# Work to complete
Find all the lines in the entries below that hold the word "predicted" and copy them.

[Start of Attachment]

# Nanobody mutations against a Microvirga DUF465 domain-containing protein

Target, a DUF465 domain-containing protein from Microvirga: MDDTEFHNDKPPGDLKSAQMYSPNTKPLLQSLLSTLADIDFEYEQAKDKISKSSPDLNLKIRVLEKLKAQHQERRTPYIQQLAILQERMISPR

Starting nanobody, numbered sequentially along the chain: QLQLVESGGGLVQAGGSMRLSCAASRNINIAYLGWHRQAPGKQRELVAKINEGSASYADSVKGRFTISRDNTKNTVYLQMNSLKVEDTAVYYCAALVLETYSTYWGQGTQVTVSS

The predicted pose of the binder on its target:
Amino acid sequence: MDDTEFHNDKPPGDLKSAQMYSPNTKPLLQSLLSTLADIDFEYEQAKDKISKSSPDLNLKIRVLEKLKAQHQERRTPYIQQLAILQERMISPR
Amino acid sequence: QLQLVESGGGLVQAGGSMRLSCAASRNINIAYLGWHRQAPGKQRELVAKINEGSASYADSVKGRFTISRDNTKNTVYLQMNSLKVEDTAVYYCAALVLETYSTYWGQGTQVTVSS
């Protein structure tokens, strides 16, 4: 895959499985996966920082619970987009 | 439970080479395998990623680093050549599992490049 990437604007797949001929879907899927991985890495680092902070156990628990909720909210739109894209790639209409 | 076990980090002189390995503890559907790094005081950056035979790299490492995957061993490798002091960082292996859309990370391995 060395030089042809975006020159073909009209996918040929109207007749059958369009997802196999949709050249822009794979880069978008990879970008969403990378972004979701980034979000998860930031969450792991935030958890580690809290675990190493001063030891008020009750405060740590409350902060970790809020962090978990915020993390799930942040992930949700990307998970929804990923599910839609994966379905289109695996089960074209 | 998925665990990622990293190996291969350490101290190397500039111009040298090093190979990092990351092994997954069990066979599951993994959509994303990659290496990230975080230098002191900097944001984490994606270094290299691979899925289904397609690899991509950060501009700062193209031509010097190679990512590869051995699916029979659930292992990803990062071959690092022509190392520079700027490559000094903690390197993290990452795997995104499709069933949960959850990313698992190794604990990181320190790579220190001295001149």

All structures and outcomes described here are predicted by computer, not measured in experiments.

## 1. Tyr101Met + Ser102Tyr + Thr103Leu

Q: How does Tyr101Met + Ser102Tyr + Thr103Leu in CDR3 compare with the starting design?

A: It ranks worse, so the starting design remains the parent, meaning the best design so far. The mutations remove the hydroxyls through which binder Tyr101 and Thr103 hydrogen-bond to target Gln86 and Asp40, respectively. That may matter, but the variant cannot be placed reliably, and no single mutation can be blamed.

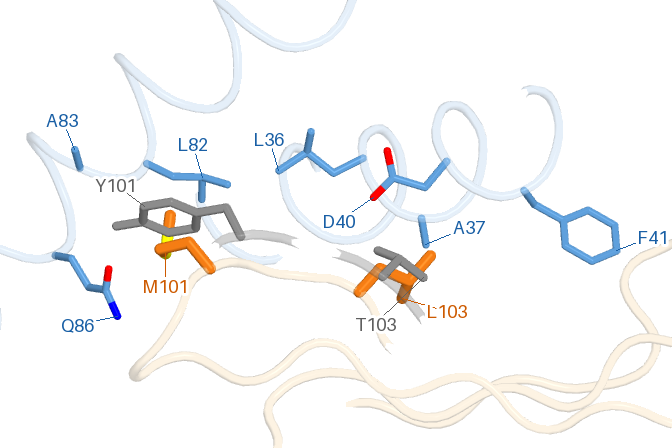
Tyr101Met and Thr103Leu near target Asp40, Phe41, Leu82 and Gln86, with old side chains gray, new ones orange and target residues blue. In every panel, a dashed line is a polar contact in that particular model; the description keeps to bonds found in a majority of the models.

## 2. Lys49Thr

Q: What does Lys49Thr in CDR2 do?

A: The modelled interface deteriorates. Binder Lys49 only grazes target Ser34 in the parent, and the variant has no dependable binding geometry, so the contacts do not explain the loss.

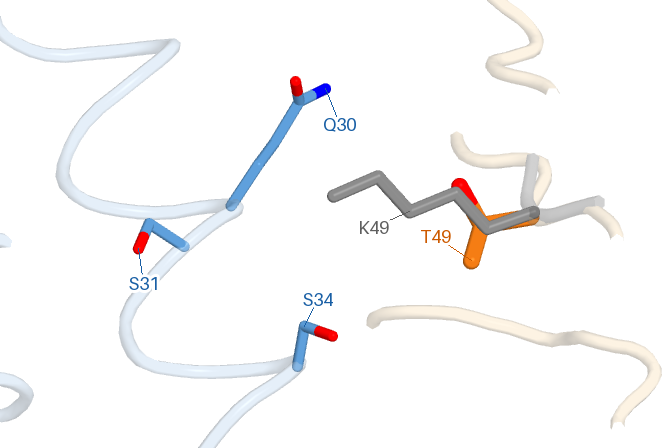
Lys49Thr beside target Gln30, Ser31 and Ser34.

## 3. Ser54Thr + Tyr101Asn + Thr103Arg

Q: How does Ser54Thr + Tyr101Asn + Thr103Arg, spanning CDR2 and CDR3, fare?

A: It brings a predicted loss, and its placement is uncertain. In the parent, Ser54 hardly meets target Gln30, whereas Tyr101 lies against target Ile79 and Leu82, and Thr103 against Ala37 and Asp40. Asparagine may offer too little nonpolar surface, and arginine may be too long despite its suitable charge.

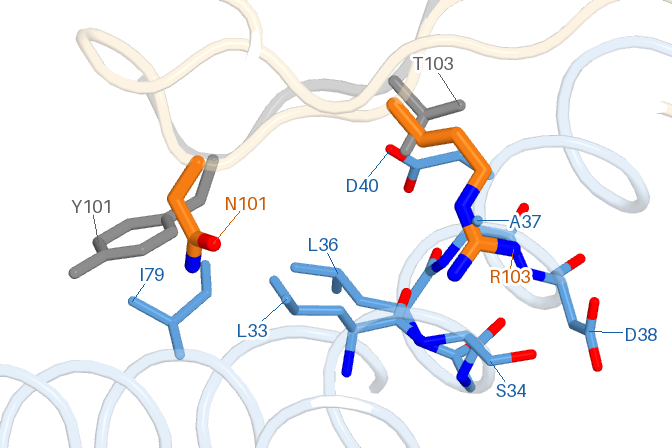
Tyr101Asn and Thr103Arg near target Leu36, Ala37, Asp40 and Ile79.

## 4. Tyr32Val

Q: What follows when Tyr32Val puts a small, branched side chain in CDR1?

[End of Attachment]

# Exercise response
The predicted pose of the binder on its target:
All structures and outcomes described here are predicted by computer, not measured in experiments.
A: It brings a predicted loss, and its placement is uncertain. In the parent, Ser54 hardly meets target Gln30, whereas Tyr101 lies against target Ile79 and Leu82, and Thr103 against Ala37 and Asp40. Asparagine may offer too little nonpolar surface, and arginine may be too long despite its suitable charge.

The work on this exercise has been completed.